The large DDoS attacks that hit the WordPress.com blog publishing platform last week originated from China, according to the founder of the site.
A DDoS attack involves harnessing hundreds or thousands of computers to simultaneously hit a web site with data, so that it becomes overloaded. The computers in such attacks have typically been infected with malware, and can be used without the consent or knowledge of their owners.
The attacks, which brought slowdowns to the WordPress.com site, were severe enough to impede the company's three data centres in Chicago, San Antonio and Dallas. As of Mondday, the site has returned to normal.
WordPress said last week the attacks could have been politically motivated and aimed at an unnamed Chinese-language blog, but it no longer has that view.
"Don't think it's politically motivated anymore," WordPress Founder Matt Mullenweg stated. "However the attacks did originate in China." Mullenweg did not expand on the change in view, or offer details on the source of the attacks.
The attacks directed "multiple Gigabits per second and tens of millions of packets per second" and were the "largest and most sustained" in its six-year history, Mullenweg previously said.
China has frequently been named as the country of origin for several major cyberattacks. Chinese hackers have been accused of launching cyber attacks to steal gigabytes of data from foreign energy companies, according to security vendor McAfee. In 2009, Google was also the victim of an attack that it claimed originated from China.
Very often the true source of a DDoS attack is unclear. While computers launching the attacks might be situated in one country, they could be under control of hackers in another country.
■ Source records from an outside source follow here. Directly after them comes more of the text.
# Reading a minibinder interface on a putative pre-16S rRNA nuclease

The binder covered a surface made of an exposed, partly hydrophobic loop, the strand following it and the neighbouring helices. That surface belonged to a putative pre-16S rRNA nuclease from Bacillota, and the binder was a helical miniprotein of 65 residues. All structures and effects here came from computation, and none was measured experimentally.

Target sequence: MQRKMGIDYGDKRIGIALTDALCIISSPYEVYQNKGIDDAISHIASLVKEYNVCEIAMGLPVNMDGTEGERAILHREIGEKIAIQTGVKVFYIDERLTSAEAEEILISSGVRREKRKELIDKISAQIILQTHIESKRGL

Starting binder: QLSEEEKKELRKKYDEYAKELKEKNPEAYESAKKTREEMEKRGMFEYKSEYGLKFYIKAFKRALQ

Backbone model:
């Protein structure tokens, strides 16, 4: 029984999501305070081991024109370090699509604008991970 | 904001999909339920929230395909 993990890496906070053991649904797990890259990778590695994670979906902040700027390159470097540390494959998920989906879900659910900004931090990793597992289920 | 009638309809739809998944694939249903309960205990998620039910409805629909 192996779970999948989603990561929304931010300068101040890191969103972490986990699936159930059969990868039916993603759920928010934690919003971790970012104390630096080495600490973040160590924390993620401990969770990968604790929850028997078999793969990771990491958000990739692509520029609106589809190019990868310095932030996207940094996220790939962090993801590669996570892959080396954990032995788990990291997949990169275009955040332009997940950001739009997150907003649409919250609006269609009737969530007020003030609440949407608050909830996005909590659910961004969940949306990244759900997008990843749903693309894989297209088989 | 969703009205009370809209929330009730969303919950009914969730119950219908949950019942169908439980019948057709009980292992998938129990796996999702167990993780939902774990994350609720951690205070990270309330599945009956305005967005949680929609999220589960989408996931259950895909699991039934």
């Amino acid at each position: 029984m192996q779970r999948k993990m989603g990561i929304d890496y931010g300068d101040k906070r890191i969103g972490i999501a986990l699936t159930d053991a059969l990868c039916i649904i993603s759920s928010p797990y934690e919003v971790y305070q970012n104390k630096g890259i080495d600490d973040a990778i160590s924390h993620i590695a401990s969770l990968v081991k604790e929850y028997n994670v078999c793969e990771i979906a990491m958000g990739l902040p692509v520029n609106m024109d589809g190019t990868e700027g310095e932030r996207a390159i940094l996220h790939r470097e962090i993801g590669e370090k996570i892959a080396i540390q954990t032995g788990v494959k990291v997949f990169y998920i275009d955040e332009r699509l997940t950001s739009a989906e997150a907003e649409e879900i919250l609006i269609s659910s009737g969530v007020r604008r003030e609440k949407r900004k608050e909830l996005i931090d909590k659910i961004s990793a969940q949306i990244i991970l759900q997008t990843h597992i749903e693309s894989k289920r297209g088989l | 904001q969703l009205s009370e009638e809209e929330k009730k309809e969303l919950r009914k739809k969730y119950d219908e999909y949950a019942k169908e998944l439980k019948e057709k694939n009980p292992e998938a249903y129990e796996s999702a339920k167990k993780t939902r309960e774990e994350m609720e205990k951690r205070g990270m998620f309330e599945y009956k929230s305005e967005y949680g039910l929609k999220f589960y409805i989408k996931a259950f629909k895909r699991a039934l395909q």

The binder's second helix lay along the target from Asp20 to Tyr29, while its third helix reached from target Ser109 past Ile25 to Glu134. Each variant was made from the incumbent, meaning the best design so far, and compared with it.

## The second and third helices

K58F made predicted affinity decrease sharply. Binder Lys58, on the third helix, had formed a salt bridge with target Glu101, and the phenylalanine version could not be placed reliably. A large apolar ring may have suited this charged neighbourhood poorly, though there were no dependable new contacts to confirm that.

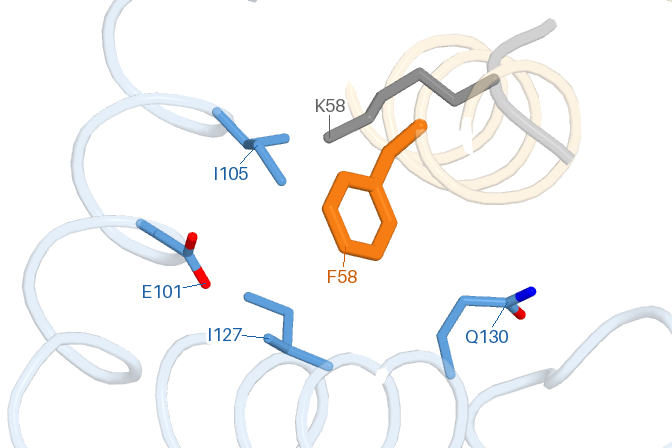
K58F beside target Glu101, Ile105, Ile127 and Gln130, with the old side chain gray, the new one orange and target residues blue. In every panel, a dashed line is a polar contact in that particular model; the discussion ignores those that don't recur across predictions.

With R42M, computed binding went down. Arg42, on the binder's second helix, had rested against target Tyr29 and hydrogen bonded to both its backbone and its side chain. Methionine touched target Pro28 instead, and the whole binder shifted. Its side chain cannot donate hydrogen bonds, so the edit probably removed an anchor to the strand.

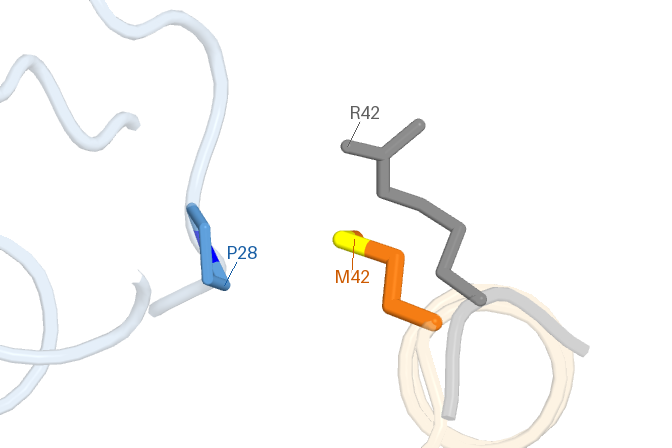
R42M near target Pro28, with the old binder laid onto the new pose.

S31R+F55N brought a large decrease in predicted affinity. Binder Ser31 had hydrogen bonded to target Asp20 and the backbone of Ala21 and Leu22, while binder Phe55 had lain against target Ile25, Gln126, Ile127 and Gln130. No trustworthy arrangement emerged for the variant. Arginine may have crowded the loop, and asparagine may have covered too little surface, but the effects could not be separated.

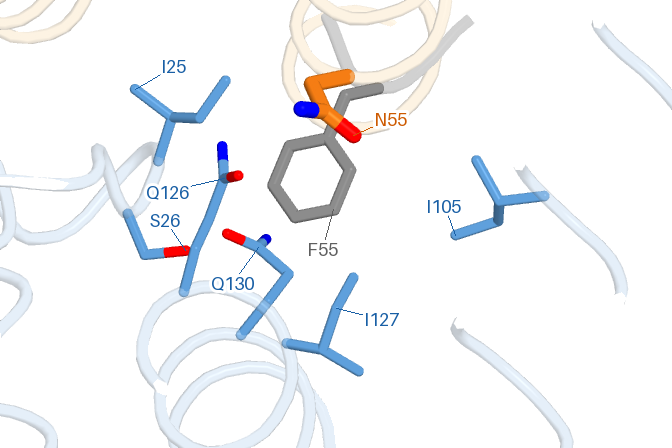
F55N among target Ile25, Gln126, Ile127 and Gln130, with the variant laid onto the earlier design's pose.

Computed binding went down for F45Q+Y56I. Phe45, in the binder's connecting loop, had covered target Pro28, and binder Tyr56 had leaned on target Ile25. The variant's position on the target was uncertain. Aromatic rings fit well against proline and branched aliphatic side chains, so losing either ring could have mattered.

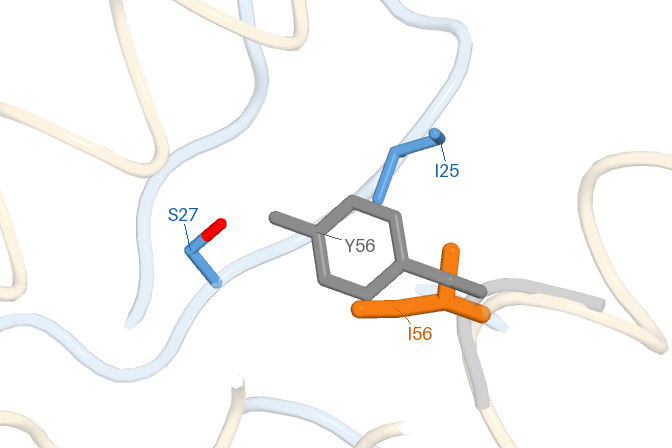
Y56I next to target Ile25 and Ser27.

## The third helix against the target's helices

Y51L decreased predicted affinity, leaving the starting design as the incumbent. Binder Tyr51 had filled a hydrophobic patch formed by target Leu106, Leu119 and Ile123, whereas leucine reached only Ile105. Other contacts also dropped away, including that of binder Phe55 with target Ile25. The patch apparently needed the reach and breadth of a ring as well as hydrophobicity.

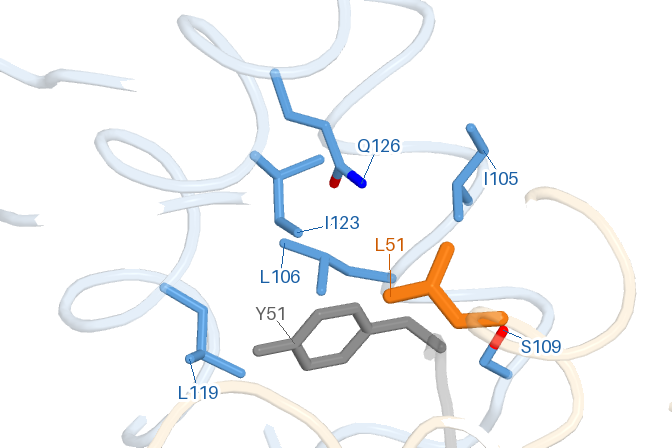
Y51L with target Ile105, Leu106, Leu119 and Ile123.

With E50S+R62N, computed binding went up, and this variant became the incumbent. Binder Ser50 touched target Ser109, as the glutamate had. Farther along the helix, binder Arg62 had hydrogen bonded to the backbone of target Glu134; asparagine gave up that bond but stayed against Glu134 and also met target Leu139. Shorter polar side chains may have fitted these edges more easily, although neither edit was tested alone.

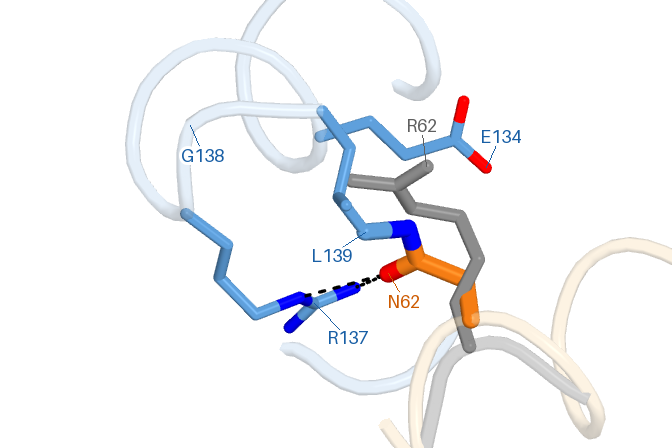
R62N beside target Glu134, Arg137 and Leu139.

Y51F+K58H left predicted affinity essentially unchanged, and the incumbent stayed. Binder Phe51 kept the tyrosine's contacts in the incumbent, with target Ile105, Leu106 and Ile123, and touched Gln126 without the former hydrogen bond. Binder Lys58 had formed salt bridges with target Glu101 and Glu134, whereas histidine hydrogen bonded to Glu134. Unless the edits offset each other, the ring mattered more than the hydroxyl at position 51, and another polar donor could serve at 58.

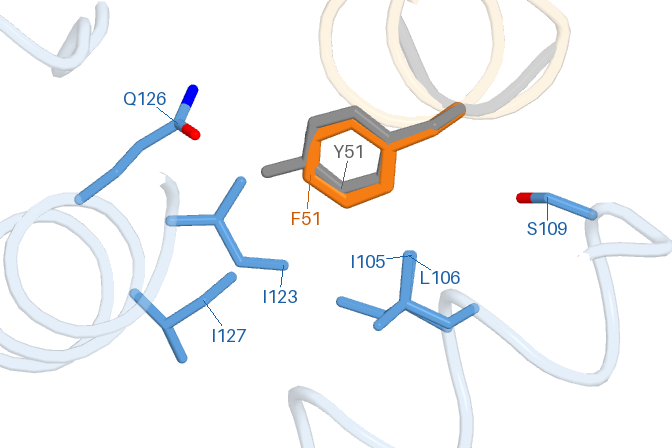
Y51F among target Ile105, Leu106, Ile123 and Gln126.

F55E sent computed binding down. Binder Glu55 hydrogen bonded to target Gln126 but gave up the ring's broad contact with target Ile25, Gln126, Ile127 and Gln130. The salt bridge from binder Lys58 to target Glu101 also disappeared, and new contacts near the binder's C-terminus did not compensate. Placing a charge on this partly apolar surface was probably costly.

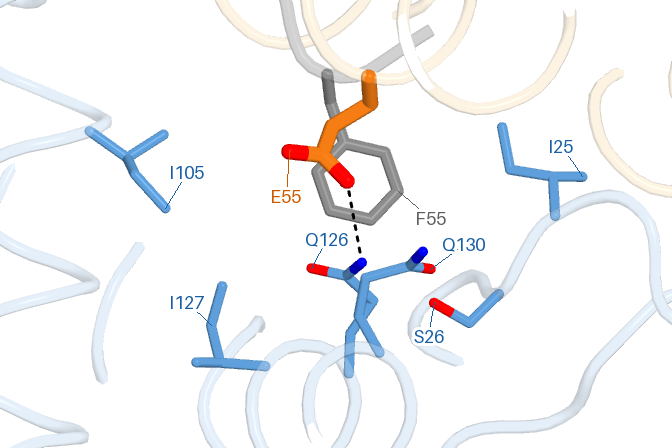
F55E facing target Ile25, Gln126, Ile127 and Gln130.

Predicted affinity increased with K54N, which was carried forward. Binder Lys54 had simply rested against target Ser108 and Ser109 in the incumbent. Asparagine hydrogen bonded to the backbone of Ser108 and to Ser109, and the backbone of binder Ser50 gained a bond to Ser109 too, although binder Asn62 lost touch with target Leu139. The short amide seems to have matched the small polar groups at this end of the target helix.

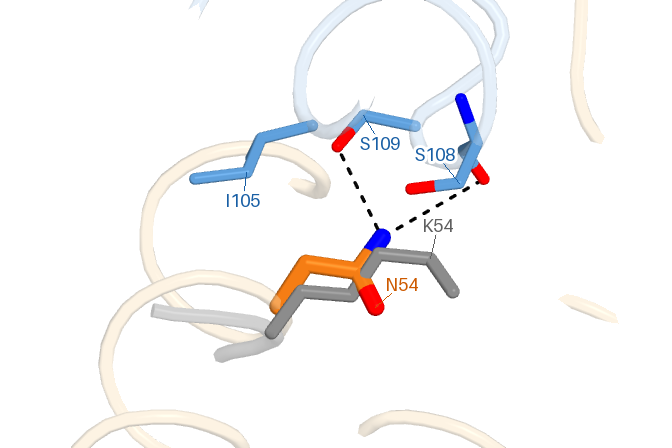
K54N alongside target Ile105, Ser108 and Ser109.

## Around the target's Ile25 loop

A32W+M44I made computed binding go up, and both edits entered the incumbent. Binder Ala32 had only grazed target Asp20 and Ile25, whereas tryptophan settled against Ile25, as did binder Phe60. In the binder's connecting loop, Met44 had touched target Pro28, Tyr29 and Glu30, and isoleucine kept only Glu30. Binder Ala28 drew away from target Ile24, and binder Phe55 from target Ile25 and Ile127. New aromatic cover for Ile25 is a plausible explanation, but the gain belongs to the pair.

Users at high risk of malware infections that can be used for DDoS attacks are those that don't run antivirus software, don't keep their operating system updated or are running pirated operating systems that can't be updated.
The Chinese government has responded to these reports, saying it denies being involved in any cyber attacks. "The allegation that China supports hacking is groundless," a China foreign ministry spokesman said last month.